I don’t think that is correct. It depends on wherther or not you are comparing current specification R250 or R290 copper tube with earlier specifications. I have just micrometered ( if that is a word ) pieces of 15mm copper from 1969, 1976 and a new piece of R290 from stock. The wall thicknesses are all within the band 0.7 to 1.1mm - admittedly only three samples, with the latter (1.1mm) being current material. R250 (half hard) would be 0.7mm plus or minus 10%

It may be that its old imperial tube I've removed or that innner walls have an accumulation of contaminates but the old stuff seems to have significantly more heft than what I fit today. It could also be that I'm comparing with tube from the likes of Screwfix and not a merchant who may hold better quality products. Your analyasis is much more scientific than my entirely gut based approach so I could well be wrong.
 
15mm is available in wall thicknesses that range from 0.5 mm to 1.5mm.
Retail stores tend to stock relatively thin-wall, types, typically 0.7mm or 0.8mm.

Specifying copper tube correctly is surprisingly complicated:


Thanks for the info, I've seen similar specs in industrial applications but never for domestic stuff. Interesting to know, I guess its the race to the bottom like everything else.
 
Shaun Cobbs has a point as excess flux can slowly rot a pipe from inside.

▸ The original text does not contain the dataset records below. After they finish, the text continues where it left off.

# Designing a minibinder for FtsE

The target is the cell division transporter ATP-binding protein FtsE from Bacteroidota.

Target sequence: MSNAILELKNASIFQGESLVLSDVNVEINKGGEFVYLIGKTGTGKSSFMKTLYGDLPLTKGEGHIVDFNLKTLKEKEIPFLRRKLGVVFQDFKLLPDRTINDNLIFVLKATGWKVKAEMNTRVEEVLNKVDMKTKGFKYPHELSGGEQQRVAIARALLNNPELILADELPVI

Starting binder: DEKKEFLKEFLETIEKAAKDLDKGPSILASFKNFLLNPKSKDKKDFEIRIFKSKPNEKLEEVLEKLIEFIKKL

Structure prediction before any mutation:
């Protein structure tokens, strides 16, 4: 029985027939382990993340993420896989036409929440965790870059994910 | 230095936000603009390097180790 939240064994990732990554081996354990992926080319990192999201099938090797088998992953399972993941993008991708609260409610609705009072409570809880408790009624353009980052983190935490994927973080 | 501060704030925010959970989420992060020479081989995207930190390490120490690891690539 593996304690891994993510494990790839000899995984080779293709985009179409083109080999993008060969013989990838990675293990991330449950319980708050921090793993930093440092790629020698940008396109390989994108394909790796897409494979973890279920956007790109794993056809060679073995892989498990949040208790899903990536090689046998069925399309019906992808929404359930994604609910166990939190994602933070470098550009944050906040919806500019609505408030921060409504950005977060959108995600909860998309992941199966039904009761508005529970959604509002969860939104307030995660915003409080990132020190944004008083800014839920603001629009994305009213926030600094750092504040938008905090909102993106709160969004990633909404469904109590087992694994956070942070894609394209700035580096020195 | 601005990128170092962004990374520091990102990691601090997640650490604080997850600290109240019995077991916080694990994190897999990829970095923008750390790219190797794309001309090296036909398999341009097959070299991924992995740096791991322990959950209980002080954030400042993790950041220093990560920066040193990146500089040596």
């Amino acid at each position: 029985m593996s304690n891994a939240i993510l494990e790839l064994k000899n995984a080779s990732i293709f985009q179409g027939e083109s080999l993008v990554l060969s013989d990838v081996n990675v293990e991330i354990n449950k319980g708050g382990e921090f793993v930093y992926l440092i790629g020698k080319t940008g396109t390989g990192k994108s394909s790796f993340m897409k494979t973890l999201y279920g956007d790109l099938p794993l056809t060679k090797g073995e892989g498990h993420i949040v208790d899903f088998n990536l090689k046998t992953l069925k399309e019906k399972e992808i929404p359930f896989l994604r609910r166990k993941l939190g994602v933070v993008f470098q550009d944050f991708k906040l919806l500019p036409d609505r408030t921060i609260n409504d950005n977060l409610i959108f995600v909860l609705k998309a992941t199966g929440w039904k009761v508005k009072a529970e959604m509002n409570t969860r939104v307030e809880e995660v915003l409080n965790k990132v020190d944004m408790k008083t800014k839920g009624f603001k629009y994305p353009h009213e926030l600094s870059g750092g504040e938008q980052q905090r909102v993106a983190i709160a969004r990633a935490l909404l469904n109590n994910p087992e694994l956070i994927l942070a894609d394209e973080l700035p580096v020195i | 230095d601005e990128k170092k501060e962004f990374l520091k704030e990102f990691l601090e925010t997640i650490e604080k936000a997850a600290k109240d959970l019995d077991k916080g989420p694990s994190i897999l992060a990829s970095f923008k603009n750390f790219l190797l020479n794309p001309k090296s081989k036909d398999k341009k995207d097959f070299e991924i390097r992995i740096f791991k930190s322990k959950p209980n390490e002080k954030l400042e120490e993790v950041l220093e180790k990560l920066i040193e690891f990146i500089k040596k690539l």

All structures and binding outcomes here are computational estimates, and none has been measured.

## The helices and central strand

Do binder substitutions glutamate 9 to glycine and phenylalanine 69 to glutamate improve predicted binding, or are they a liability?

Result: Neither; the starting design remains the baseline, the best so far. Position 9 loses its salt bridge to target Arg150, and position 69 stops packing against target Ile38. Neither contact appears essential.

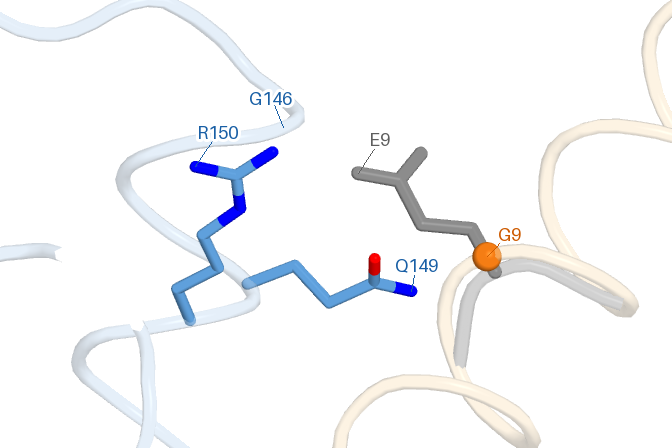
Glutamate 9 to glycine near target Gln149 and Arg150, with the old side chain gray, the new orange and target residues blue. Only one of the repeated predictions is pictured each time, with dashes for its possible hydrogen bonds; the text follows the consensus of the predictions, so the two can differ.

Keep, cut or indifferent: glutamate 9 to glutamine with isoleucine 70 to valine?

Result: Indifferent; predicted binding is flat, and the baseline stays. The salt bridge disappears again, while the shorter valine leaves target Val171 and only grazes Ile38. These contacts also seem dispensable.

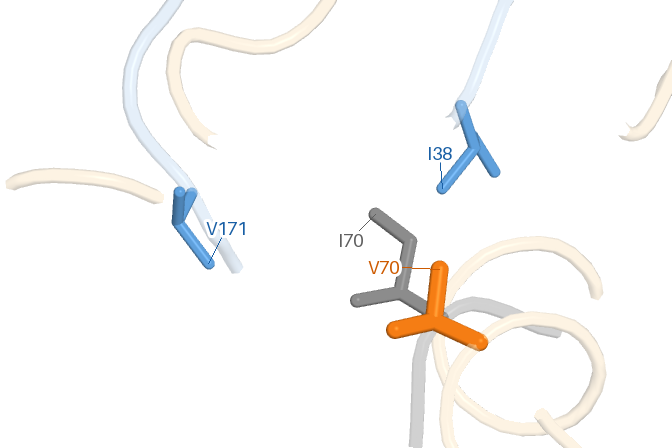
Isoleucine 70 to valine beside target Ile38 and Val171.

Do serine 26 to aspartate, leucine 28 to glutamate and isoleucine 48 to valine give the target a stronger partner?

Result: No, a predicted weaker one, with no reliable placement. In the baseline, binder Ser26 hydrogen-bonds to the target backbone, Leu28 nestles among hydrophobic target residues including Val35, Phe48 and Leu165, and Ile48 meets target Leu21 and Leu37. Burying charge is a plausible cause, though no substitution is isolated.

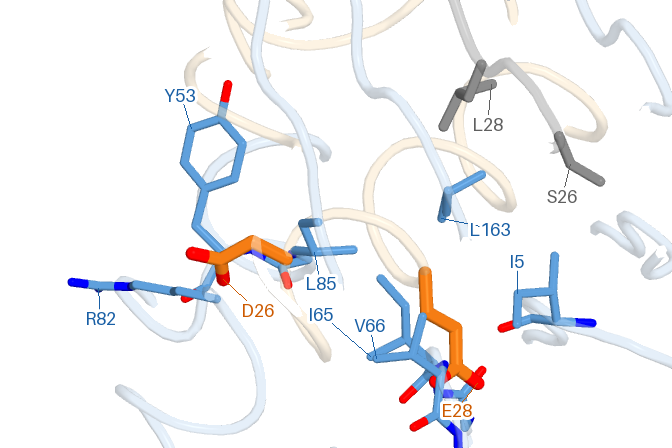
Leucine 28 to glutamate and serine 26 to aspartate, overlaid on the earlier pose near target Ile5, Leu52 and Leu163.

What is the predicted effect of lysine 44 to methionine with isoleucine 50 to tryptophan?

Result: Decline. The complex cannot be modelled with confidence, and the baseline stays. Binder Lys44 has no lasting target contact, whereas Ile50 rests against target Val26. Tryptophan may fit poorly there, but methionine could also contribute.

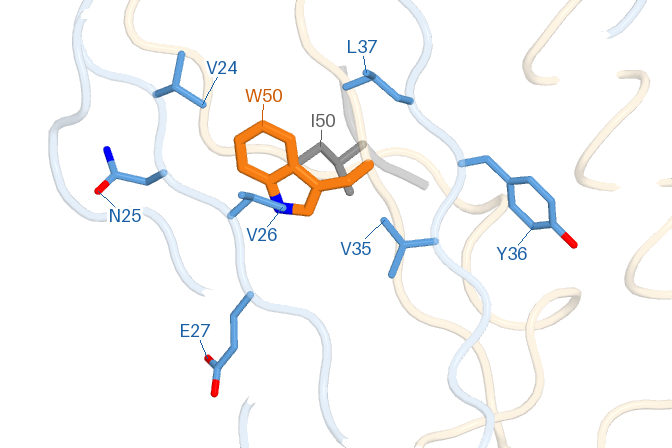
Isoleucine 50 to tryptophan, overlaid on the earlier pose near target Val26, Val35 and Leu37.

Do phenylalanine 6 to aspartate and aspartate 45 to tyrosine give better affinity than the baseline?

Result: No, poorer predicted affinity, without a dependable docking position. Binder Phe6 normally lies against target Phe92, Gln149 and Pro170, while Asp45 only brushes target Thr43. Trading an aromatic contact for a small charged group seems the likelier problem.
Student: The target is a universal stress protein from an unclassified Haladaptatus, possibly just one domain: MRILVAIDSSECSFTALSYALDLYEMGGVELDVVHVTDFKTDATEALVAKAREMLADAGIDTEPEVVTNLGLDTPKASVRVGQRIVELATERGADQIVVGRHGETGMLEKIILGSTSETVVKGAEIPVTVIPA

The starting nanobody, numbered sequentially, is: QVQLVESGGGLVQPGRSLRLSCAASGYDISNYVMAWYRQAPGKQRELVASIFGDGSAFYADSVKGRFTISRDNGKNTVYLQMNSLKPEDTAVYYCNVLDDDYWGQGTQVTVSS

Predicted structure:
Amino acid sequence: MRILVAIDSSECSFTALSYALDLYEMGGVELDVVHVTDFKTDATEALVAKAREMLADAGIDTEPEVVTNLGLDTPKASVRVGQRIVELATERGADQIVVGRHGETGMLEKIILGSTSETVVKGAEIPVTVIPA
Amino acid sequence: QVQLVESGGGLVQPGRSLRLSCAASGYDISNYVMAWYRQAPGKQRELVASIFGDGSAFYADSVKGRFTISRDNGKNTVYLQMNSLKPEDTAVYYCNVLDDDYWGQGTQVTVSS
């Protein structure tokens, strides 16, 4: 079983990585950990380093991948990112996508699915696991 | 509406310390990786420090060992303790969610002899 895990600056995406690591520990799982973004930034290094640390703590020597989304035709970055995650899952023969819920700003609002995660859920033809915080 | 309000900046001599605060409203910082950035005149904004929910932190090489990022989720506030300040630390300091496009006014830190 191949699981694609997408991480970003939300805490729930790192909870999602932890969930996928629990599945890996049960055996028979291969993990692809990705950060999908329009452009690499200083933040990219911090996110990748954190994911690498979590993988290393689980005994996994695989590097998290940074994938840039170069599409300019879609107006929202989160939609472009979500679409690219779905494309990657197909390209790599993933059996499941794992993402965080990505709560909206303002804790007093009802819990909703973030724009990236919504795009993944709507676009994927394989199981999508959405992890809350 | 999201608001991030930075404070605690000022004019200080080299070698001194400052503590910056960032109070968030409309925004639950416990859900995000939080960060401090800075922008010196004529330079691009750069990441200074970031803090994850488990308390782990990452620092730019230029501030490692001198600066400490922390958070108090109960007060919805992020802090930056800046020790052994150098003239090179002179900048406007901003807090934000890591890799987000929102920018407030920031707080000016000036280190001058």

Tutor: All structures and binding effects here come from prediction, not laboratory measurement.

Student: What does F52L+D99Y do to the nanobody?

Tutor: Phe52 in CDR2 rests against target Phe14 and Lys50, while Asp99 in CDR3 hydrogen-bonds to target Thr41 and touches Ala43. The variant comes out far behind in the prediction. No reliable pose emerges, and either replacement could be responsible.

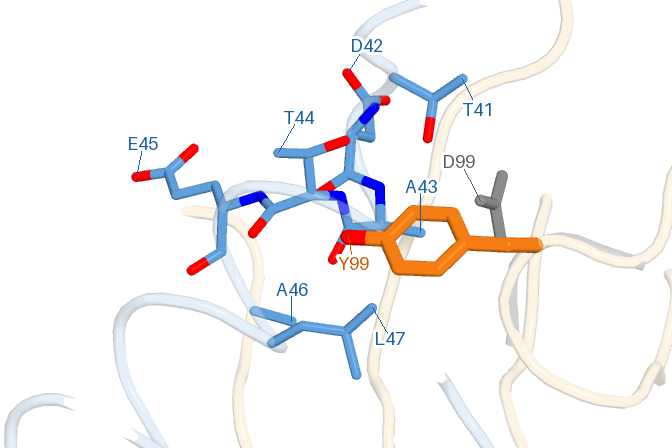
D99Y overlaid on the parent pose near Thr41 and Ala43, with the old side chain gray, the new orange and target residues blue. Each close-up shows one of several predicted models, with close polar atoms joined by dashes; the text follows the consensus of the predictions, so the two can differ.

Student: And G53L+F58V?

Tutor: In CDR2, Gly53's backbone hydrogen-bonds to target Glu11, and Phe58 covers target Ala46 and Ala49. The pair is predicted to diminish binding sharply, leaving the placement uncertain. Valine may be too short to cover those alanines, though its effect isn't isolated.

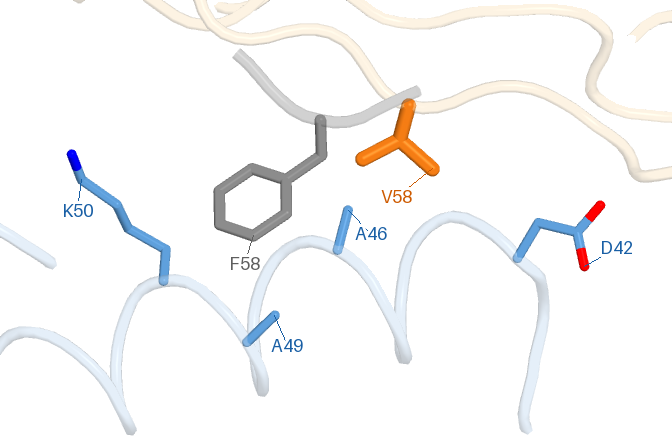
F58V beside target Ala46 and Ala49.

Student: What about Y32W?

Could be one of 1000 factors or more likely a combination of them. Manufacturing defect, damage during installation, a small piece of dissimilar meter detached from a valve or fitting upstream, turbulent flow/cavitation, excessive flow due to to higher pump speed, the presence of flux etc. Hard to know what the actual cause is with something like this.
 
The best tube and fittings are medical standard , we used them years ago when we did medi gas.in hospitals ...oxy and vac
then we did some hydrogen in certified labs and nitrogen to cool down laser things ..awesome quality
centralheatking
 
Shaun Cobbs has a point as excess flux can slowly rot a pipe from inside.

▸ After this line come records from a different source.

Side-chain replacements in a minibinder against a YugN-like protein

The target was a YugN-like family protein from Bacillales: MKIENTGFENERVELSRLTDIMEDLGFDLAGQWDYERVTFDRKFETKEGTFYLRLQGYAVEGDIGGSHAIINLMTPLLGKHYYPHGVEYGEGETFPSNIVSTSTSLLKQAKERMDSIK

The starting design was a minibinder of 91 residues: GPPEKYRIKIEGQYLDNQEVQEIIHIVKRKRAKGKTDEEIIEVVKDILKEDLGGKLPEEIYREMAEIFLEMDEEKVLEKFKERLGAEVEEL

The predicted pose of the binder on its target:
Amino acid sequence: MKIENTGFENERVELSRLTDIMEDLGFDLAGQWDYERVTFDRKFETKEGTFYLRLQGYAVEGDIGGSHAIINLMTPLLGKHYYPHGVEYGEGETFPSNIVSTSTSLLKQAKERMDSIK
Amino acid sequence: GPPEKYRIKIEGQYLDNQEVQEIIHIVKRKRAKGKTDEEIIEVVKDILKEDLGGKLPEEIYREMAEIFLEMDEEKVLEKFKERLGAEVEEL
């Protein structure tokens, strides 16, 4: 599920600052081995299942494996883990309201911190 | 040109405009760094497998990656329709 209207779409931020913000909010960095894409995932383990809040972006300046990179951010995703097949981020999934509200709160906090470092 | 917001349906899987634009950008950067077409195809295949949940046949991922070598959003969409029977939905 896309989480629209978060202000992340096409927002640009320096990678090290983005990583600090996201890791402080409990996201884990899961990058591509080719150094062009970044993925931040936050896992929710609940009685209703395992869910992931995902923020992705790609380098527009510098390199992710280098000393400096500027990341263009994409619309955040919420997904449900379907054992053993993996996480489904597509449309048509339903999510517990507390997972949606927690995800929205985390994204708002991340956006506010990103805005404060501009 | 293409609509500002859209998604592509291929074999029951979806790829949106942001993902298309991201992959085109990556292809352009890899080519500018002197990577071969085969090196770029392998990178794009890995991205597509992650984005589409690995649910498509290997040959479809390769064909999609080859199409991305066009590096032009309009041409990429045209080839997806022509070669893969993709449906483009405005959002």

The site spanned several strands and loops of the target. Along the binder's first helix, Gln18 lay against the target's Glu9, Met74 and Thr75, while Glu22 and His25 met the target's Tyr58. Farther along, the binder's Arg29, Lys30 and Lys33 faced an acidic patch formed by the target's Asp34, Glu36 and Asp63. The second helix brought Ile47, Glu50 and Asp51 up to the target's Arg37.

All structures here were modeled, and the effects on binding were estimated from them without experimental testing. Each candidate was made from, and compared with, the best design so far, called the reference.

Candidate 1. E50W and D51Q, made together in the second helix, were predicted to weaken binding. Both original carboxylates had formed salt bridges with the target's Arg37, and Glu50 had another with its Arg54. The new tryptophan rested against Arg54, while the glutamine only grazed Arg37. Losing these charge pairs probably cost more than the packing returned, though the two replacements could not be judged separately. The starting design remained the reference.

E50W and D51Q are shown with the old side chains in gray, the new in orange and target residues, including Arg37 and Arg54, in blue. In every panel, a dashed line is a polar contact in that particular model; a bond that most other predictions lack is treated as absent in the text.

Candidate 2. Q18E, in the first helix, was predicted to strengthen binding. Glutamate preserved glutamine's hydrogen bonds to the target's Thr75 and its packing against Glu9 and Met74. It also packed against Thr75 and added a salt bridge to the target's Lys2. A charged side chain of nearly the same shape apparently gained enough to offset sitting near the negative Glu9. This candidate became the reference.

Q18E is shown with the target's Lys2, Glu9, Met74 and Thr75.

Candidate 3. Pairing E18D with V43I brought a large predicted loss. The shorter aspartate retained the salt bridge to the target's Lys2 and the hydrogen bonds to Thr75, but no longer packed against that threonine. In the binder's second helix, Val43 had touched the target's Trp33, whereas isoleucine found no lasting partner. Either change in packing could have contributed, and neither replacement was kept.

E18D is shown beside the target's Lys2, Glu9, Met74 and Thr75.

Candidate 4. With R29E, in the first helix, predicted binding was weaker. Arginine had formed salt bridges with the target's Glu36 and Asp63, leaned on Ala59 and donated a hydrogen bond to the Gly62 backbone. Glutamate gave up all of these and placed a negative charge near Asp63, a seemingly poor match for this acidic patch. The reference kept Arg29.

Along with overtightening compression fittings, people using excess flux really gets on my nerves like very few other things do, almost irrationally so it seems! There's just no need for it. It runs down the outside of the pipe, often past where you end up cleaning after soldering, it runs down inside the pipe and can cause "occlusion corrosion" and great blobs of it can get baked on inside the fittings again causing occlusion. I follow the WRAS guidelines and never flux the fitting either as it isn't helping anything. Even for those that do clean the pipe they were working on properly after soldering, I've seen people have excess flux drip all down over any pipework clipped in below which they usually fail to notice and clean.

STOP IT! ;-)

I do a demo in the workshop where I show just how little flux can actually be used, purely to make a point, not as good practice. I clean the pipe with cleaning strip enthusiastically, apply La-Co flux, wipe the flux away with a clean cloth and can still make the joint properly. In practice a little more flux than that is required but it does show the pointlessness of using tons of the stuff.

/rant
 
I've often thought any tiny flake of steel or other metal coming off the tooling in the factory would do a good job of pinholing the tube after a few years.